PROBLEM DESCRIPTION: Quote verbatim the span of lines that begins the listing below and closes with the line containing "Folding the sequences".

EXTRACTED MATERIAL:
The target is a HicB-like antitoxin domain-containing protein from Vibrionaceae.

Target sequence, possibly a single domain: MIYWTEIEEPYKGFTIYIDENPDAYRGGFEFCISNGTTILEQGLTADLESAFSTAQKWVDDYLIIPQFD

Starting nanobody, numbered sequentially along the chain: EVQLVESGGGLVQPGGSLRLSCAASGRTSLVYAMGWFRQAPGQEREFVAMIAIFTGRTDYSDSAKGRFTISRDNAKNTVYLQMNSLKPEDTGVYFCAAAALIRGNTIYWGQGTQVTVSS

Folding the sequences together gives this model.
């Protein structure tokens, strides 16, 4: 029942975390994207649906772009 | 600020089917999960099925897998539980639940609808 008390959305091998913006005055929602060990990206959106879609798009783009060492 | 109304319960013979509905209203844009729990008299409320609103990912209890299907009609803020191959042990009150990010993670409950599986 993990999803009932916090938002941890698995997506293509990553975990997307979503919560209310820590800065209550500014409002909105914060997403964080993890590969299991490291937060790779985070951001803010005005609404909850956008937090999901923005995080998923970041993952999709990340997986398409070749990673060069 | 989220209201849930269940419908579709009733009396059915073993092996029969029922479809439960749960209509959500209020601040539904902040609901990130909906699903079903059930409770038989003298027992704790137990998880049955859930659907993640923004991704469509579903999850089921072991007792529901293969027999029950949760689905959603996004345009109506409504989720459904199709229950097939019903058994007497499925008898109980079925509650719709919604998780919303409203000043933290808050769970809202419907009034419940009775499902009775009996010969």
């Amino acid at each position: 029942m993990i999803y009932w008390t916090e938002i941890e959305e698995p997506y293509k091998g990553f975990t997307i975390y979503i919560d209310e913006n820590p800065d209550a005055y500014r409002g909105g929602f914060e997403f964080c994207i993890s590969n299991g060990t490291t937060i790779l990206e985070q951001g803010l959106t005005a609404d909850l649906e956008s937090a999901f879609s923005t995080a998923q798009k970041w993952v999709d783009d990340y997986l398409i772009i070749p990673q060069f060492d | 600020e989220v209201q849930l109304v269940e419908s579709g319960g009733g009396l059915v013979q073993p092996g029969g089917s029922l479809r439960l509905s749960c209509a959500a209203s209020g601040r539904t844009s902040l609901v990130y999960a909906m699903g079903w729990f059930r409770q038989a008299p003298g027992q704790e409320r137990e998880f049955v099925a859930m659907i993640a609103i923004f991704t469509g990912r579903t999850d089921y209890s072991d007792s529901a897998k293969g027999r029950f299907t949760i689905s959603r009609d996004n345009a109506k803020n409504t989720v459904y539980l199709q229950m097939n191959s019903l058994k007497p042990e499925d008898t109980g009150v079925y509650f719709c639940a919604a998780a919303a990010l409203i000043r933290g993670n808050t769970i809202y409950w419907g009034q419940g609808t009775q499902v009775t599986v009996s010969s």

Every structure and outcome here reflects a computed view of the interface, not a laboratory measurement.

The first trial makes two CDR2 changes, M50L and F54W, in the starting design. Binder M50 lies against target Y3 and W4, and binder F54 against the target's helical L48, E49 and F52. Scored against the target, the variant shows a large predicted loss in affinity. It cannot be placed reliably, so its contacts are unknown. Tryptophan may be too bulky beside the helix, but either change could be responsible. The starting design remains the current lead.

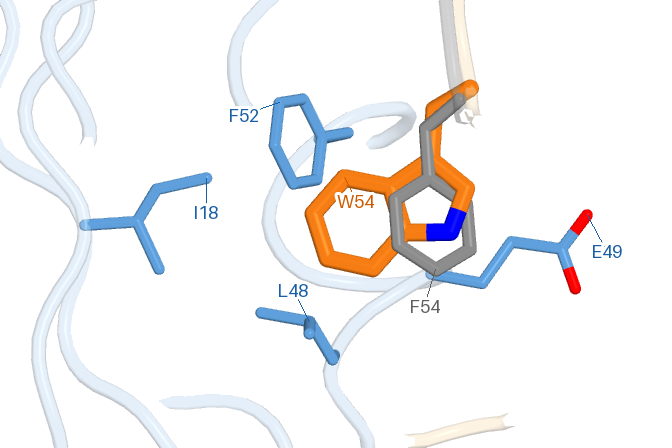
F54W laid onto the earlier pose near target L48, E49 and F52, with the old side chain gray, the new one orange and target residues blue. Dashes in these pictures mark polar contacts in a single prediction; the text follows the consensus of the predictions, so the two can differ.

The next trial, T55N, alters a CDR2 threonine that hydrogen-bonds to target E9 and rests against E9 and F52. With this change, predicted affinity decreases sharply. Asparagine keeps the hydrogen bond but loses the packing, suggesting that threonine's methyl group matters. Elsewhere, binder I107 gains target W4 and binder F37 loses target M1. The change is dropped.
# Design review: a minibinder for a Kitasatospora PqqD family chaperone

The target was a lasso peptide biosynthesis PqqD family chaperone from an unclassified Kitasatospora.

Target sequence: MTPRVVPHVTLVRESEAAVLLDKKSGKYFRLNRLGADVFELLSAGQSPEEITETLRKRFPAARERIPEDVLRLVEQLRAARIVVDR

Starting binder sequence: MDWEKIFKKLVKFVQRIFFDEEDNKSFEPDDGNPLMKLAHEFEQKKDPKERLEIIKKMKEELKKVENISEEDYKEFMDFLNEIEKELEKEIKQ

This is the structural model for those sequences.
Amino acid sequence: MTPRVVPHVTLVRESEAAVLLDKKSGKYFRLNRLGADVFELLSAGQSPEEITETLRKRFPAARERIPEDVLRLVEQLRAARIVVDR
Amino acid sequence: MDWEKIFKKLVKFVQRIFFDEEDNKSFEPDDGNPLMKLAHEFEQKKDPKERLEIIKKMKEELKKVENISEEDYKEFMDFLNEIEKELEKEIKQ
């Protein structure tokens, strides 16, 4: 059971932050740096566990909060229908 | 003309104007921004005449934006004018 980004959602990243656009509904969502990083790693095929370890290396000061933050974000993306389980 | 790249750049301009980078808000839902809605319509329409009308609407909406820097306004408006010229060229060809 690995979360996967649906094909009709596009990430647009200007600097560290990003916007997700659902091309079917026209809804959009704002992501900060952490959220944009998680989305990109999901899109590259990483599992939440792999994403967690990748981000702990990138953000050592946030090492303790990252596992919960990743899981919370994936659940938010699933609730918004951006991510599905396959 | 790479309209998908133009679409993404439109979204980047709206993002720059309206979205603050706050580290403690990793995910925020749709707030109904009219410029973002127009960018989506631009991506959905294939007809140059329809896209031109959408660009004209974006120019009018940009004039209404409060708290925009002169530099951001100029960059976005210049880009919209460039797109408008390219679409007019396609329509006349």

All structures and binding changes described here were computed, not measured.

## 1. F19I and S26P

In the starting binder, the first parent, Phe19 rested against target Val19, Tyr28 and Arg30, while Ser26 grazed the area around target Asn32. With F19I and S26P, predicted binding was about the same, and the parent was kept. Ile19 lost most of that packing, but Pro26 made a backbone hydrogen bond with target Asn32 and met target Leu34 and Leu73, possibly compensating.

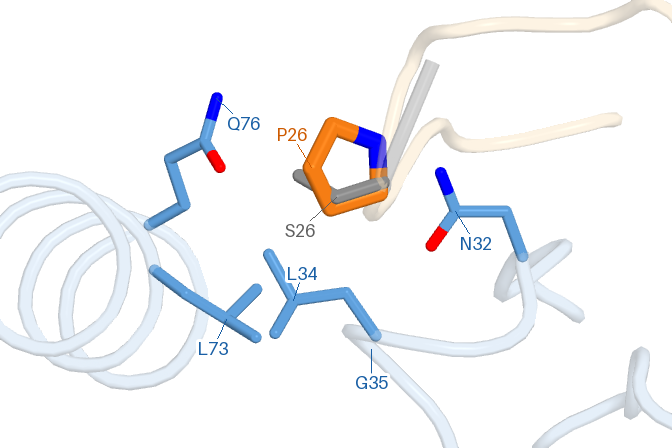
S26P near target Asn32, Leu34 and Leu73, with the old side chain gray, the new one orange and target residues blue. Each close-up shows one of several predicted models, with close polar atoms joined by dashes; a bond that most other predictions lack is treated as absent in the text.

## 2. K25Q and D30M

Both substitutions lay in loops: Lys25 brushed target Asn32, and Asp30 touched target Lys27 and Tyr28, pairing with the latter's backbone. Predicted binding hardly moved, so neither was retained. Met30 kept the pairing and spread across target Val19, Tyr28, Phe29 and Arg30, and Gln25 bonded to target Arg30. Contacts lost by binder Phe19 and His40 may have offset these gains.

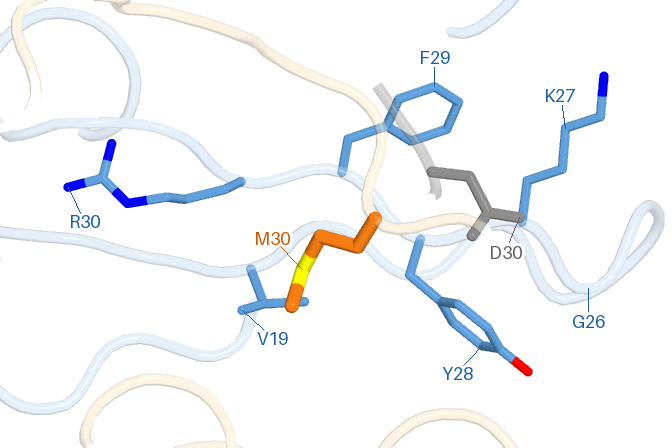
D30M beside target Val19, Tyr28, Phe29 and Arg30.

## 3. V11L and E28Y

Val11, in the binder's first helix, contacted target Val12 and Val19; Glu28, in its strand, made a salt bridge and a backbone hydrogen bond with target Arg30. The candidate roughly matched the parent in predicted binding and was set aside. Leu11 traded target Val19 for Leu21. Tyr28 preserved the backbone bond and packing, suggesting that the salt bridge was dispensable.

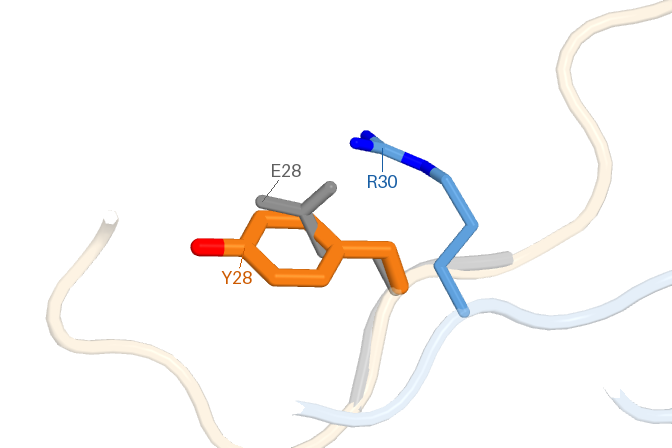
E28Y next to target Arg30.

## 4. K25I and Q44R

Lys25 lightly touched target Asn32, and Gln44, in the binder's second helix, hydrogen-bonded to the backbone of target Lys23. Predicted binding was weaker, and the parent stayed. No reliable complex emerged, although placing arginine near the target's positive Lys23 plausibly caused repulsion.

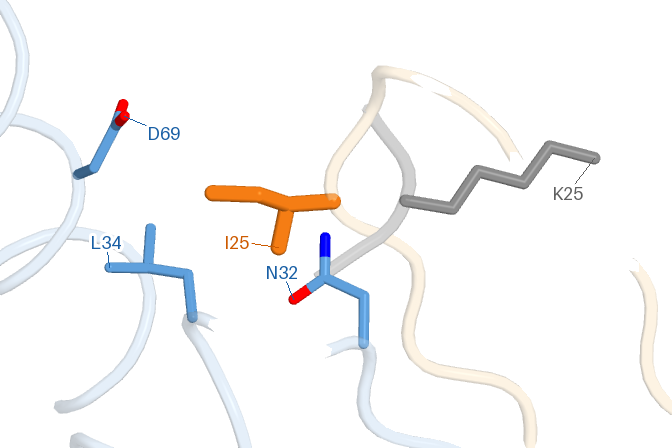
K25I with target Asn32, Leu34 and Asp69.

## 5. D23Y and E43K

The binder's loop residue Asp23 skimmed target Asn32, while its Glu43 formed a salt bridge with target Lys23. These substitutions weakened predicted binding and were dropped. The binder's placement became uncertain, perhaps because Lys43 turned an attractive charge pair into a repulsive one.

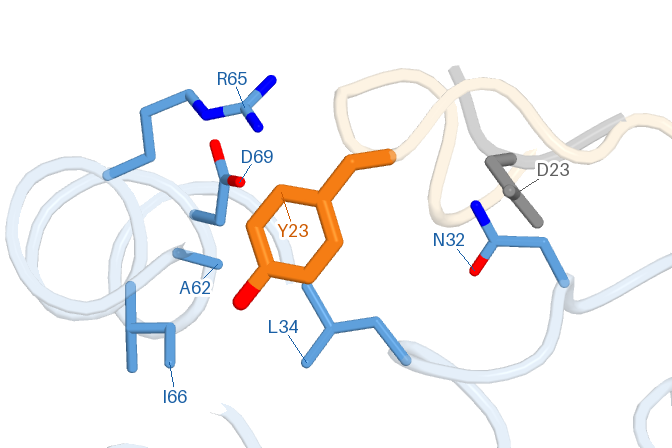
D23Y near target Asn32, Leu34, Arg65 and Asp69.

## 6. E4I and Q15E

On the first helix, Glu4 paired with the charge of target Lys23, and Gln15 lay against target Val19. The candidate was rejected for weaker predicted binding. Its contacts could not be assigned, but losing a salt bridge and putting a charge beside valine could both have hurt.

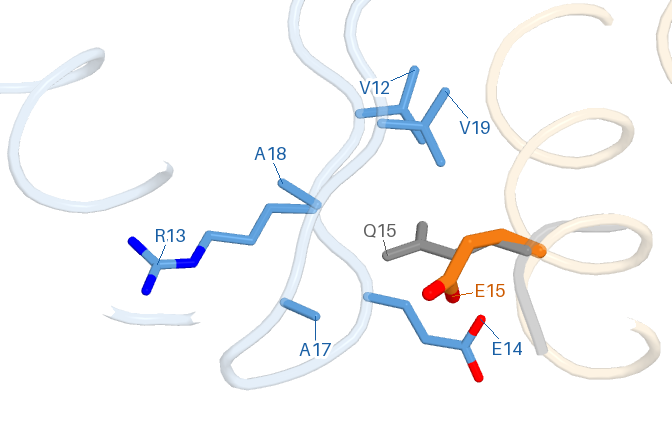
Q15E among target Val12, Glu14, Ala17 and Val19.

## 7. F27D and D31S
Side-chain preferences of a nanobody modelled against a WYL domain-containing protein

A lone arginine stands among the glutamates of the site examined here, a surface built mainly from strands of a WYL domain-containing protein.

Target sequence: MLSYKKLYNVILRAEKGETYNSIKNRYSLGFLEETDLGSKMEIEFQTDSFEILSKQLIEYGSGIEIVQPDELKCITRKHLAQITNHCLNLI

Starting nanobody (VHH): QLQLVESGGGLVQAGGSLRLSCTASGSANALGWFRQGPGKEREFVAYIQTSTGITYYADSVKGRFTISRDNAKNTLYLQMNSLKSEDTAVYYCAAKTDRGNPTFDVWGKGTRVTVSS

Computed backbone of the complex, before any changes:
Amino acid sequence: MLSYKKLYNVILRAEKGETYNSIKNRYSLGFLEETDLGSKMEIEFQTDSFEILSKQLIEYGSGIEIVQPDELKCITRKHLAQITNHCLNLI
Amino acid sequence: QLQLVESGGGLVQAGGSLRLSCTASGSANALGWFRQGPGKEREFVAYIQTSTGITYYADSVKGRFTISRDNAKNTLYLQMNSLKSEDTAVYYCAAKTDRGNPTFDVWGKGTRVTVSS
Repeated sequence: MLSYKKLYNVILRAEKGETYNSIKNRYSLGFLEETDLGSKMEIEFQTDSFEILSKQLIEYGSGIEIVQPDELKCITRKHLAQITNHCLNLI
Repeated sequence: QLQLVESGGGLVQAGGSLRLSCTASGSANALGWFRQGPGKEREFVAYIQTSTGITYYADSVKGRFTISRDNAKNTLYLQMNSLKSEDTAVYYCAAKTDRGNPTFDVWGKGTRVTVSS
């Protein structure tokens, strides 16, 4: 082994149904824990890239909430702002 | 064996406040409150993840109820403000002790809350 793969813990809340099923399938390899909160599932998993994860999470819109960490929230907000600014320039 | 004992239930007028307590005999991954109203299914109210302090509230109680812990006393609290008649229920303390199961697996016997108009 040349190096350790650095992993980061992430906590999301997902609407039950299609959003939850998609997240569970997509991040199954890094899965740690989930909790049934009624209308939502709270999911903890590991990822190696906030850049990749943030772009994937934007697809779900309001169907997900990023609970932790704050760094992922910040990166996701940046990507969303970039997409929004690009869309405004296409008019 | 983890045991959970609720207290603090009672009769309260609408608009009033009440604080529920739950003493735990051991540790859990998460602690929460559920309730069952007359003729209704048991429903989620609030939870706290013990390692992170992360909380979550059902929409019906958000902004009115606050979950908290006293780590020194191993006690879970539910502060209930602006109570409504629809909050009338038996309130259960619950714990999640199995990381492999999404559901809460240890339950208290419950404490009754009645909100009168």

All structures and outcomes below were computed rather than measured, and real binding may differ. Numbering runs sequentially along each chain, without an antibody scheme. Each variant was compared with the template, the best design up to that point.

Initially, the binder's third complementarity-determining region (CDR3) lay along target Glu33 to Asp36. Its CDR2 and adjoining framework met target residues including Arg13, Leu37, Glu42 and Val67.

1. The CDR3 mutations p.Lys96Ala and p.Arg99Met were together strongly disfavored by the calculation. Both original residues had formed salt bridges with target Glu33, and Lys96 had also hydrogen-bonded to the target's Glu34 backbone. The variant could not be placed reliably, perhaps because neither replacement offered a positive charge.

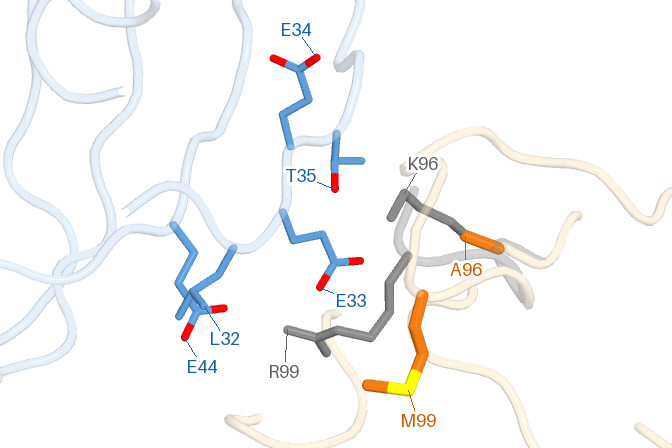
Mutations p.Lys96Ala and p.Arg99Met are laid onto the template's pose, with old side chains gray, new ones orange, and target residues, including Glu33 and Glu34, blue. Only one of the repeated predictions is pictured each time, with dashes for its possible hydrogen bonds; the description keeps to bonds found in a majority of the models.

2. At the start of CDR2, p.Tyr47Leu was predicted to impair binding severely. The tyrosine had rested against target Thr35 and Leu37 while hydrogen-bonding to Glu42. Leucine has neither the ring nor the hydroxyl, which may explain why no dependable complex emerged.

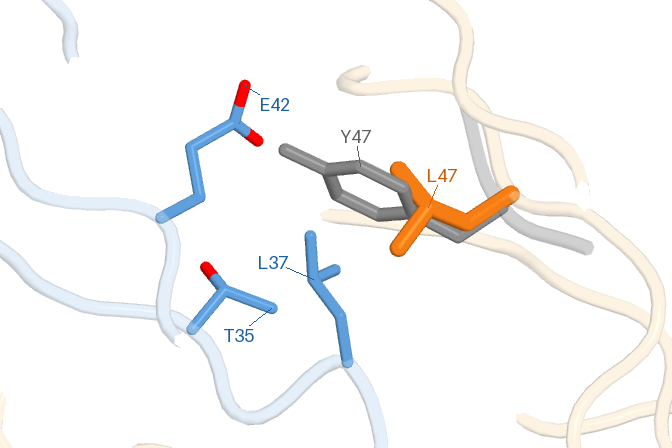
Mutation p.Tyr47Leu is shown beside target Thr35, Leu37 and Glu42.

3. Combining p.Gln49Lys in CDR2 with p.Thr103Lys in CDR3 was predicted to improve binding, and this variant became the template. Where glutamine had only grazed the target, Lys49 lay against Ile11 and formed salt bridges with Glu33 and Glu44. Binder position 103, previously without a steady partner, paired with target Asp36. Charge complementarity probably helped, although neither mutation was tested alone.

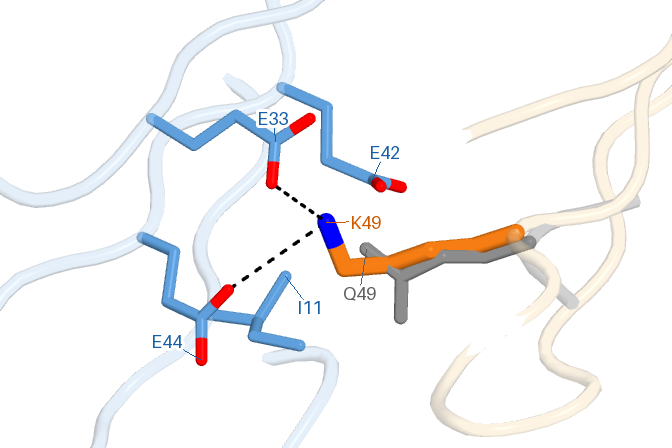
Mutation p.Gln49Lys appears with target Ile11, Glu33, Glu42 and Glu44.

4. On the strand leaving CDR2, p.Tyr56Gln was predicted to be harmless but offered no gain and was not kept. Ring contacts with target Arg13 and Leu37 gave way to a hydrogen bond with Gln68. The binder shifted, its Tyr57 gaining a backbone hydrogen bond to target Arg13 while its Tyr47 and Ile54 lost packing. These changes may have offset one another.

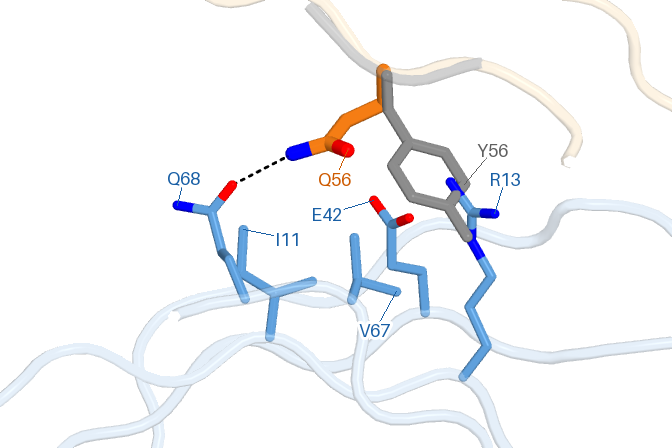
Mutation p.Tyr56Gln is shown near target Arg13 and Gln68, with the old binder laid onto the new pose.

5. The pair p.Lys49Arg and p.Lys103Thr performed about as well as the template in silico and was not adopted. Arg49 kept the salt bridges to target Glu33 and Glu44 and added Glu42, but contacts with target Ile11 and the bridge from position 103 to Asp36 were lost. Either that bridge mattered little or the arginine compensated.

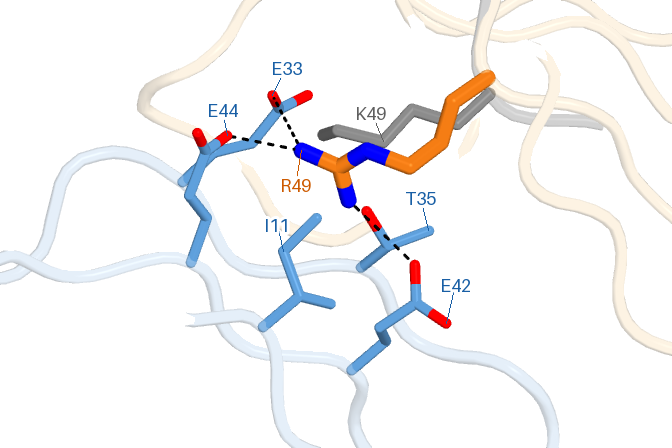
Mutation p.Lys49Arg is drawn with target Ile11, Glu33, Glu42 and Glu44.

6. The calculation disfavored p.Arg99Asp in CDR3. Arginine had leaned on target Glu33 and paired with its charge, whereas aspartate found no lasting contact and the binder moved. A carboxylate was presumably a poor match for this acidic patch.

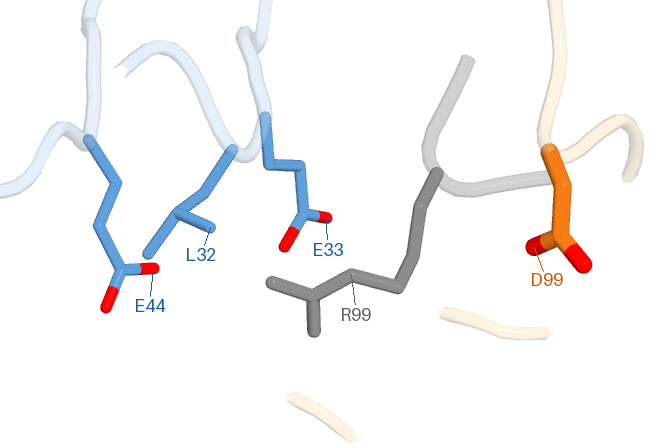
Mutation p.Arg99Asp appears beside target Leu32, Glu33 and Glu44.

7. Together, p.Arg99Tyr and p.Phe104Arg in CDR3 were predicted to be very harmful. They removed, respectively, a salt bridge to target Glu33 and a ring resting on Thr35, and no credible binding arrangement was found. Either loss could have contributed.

YOUR RESPONSE:
The target is a HicB-like antitoxin domain-containing protein from Vibrionaceae.

Target sequence, possibly a single domain: MIYWTEIEEPYKGFTIYIDENPDAYRGGFEFCISNGTTILEQGLTADLESAFSTAQKWVDDYLIIPQFD

Starting nanobody, numbered sequentially along the chain: EVQLVESGGGLVQPGGSLRLSCAASGRTSLVYAMGWFRQAPGQEREFVAMIAIFTGRTDYSDSAKGRFTISRDNAKNTVYLQMNSLKPEDTGVYFCAAAALIRGNTIYWGQGTQVTVSS

Folding the sequences together gives this model.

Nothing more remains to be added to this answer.